### The problem
Examine the entries below, count the lines holding the string "packed", and respond with the number only.

=== Provided information ===

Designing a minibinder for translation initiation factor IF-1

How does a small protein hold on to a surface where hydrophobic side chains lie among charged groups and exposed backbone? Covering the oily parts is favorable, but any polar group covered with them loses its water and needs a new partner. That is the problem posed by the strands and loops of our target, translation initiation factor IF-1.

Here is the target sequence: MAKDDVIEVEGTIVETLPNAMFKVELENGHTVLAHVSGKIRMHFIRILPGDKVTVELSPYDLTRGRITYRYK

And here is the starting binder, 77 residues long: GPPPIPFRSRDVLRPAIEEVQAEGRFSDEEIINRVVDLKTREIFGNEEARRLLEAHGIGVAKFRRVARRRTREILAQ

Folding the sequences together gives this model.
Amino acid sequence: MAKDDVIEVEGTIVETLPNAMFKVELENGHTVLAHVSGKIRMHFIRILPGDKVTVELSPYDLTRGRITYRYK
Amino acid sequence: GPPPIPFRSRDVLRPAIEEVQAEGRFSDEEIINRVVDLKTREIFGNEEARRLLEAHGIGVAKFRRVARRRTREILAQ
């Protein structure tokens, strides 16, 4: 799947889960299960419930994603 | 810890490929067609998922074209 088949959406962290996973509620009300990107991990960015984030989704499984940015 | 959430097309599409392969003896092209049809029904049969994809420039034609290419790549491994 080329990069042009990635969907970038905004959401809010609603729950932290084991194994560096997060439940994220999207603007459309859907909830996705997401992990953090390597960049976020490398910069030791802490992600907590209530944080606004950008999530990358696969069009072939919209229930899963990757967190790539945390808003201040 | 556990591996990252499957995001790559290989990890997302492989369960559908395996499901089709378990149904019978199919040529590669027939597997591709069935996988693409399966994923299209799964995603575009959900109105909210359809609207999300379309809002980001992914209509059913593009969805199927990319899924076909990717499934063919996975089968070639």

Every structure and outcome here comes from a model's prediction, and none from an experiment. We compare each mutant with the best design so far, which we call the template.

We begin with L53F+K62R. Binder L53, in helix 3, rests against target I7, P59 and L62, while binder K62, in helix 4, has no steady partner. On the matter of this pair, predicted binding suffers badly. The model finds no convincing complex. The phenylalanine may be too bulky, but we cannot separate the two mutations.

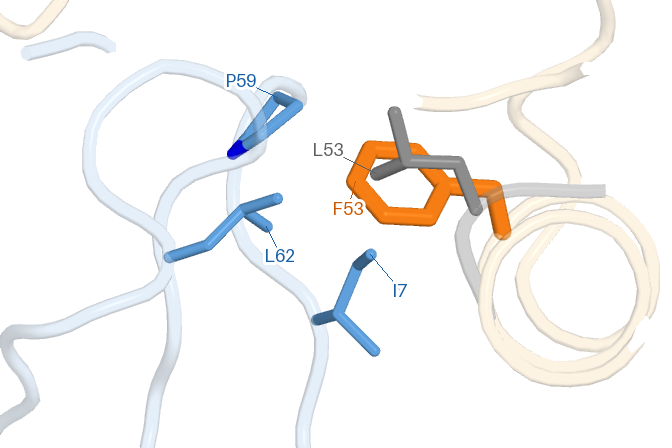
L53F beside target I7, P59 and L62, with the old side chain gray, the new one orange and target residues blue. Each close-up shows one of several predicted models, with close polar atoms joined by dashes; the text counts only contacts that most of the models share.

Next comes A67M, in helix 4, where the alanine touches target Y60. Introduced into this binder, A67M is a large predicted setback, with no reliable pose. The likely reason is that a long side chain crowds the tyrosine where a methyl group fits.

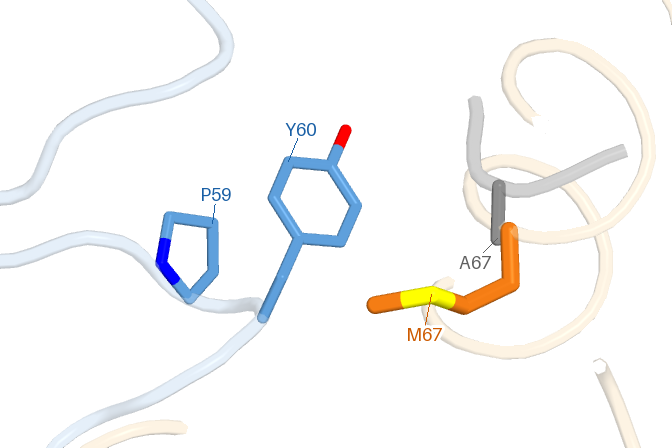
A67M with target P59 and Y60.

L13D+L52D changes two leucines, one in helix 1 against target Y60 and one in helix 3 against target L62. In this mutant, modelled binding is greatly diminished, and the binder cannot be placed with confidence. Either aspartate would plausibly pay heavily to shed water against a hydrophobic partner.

===
=== Provided information ===

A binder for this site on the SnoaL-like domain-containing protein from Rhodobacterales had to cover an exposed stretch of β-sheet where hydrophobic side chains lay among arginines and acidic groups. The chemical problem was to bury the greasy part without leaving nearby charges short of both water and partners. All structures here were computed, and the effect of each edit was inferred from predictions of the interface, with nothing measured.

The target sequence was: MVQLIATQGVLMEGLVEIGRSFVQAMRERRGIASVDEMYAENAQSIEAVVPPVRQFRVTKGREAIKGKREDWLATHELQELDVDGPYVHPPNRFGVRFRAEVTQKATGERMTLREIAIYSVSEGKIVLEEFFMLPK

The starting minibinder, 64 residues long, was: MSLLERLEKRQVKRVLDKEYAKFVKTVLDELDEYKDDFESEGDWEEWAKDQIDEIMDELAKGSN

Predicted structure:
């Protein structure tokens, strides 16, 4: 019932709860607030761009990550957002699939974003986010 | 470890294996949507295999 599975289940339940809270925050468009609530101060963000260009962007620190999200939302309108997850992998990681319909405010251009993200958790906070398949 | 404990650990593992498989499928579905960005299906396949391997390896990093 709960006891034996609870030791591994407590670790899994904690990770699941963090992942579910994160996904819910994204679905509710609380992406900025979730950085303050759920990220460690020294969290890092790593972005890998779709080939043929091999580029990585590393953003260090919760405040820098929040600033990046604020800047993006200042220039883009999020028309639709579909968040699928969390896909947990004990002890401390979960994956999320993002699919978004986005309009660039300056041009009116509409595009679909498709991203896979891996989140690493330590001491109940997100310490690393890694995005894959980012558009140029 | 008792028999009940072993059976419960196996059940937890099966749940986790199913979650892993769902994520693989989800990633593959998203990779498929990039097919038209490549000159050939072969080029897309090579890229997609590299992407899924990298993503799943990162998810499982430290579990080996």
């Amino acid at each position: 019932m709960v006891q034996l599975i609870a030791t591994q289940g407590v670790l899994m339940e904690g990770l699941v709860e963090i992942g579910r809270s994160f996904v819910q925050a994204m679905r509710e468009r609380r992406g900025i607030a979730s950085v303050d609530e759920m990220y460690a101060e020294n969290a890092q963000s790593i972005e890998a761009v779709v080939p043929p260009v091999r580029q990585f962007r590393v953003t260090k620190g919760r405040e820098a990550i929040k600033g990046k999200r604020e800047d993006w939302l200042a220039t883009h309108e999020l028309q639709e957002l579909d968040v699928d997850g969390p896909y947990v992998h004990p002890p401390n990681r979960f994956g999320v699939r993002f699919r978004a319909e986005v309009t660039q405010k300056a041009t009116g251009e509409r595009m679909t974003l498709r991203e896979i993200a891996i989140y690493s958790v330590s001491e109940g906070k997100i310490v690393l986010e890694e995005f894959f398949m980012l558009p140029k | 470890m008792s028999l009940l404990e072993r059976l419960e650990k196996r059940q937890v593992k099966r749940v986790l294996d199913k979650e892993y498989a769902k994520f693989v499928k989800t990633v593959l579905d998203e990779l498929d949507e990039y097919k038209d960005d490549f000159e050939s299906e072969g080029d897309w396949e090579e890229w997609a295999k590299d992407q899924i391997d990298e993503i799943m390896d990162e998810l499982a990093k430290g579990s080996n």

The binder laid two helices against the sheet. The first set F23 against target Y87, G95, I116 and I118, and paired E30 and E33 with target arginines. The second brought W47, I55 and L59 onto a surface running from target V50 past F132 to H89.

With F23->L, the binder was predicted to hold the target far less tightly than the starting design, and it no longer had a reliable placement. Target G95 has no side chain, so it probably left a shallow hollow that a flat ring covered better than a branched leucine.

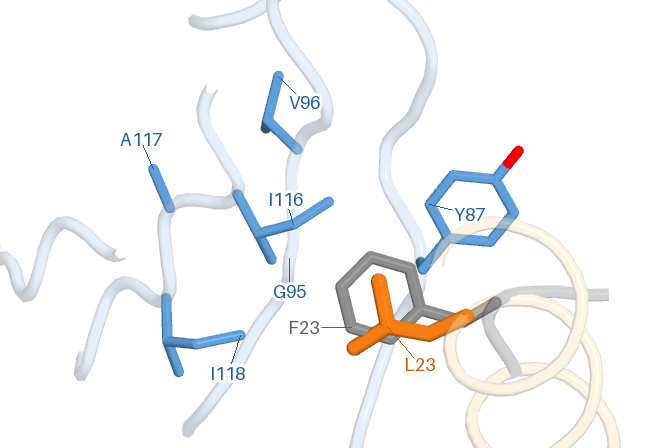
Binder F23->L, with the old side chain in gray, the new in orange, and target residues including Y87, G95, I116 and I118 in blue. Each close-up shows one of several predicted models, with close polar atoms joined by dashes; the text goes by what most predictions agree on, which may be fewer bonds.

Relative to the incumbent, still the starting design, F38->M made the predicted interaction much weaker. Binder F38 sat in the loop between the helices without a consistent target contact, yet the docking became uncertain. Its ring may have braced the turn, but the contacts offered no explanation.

===
=== Provided information ===

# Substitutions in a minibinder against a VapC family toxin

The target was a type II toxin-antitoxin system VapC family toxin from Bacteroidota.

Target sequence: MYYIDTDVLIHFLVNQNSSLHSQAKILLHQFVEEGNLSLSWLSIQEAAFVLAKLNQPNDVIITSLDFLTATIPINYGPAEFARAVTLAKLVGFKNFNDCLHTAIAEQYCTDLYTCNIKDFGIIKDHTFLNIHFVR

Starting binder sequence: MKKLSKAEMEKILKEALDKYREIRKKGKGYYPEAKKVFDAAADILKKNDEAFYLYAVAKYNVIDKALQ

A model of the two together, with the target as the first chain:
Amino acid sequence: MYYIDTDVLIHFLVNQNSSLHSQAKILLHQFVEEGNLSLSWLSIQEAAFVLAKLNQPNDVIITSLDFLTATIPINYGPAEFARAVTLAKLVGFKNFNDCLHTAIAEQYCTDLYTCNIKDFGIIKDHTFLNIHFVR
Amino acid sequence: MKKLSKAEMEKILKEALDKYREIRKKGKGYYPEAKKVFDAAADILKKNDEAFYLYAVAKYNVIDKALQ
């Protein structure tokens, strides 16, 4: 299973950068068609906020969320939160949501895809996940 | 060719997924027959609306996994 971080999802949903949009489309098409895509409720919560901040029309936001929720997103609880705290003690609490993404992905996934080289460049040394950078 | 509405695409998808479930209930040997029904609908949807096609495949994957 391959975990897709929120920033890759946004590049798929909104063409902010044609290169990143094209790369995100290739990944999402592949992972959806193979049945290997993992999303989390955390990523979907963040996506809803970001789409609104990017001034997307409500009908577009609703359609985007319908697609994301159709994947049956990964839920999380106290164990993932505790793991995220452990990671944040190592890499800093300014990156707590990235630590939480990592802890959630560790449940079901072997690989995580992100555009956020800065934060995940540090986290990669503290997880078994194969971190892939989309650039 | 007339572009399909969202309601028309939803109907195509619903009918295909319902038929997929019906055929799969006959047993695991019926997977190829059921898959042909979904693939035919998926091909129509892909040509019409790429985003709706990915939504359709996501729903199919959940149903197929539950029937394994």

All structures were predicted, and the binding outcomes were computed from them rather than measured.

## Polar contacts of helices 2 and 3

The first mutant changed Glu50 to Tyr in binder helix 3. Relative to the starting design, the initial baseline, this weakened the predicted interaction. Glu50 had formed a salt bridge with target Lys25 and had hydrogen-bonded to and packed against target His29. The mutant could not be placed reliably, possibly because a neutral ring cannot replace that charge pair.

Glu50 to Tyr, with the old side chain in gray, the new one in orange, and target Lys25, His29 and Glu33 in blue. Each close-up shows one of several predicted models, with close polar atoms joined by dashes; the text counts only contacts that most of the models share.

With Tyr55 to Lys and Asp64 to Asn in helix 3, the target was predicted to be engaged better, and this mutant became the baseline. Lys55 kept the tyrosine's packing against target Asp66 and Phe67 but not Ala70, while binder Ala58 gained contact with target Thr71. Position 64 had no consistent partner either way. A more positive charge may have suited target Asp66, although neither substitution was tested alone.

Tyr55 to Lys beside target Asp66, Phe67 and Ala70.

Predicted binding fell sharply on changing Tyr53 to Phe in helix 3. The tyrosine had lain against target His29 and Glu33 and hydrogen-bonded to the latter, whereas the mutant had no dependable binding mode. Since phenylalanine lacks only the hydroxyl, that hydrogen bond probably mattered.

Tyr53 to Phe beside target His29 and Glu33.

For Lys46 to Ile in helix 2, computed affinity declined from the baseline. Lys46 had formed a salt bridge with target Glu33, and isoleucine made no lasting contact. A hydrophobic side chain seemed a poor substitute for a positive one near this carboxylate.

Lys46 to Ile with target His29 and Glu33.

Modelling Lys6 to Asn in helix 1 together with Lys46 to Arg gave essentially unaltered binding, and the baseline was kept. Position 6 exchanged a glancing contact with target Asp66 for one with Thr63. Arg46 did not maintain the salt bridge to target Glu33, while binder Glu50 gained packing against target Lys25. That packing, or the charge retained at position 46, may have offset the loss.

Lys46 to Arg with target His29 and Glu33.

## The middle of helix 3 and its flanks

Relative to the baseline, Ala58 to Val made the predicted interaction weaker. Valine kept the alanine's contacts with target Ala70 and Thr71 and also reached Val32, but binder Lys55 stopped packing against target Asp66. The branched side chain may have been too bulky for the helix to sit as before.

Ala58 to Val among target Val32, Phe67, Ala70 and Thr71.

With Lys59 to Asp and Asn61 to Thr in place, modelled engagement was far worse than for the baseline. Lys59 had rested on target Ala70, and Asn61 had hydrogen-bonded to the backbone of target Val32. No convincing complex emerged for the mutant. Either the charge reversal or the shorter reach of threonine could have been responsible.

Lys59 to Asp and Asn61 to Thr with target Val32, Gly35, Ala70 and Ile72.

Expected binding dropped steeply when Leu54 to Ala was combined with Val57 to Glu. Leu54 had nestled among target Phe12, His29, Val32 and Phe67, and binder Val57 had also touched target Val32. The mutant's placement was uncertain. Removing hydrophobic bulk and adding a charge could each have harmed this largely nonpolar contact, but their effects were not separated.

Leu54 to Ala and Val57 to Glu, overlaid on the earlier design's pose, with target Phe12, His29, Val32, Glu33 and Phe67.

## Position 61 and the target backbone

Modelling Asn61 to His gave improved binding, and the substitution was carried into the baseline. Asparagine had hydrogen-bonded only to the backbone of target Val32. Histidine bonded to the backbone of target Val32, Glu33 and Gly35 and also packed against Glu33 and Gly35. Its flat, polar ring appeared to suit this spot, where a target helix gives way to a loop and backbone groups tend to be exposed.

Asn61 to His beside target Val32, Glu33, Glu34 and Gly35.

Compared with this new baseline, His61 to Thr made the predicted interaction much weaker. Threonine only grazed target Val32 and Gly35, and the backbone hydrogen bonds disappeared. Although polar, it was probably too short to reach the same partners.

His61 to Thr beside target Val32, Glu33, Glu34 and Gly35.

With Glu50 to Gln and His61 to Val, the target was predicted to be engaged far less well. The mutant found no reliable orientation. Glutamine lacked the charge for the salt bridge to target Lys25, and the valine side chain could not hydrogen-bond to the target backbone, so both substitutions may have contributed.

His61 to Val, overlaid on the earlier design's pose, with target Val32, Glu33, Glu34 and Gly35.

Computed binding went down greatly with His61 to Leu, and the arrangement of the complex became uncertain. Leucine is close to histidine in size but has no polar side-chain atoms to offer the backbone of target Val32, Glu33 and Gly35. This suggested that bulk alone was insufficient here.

===

### Response below
2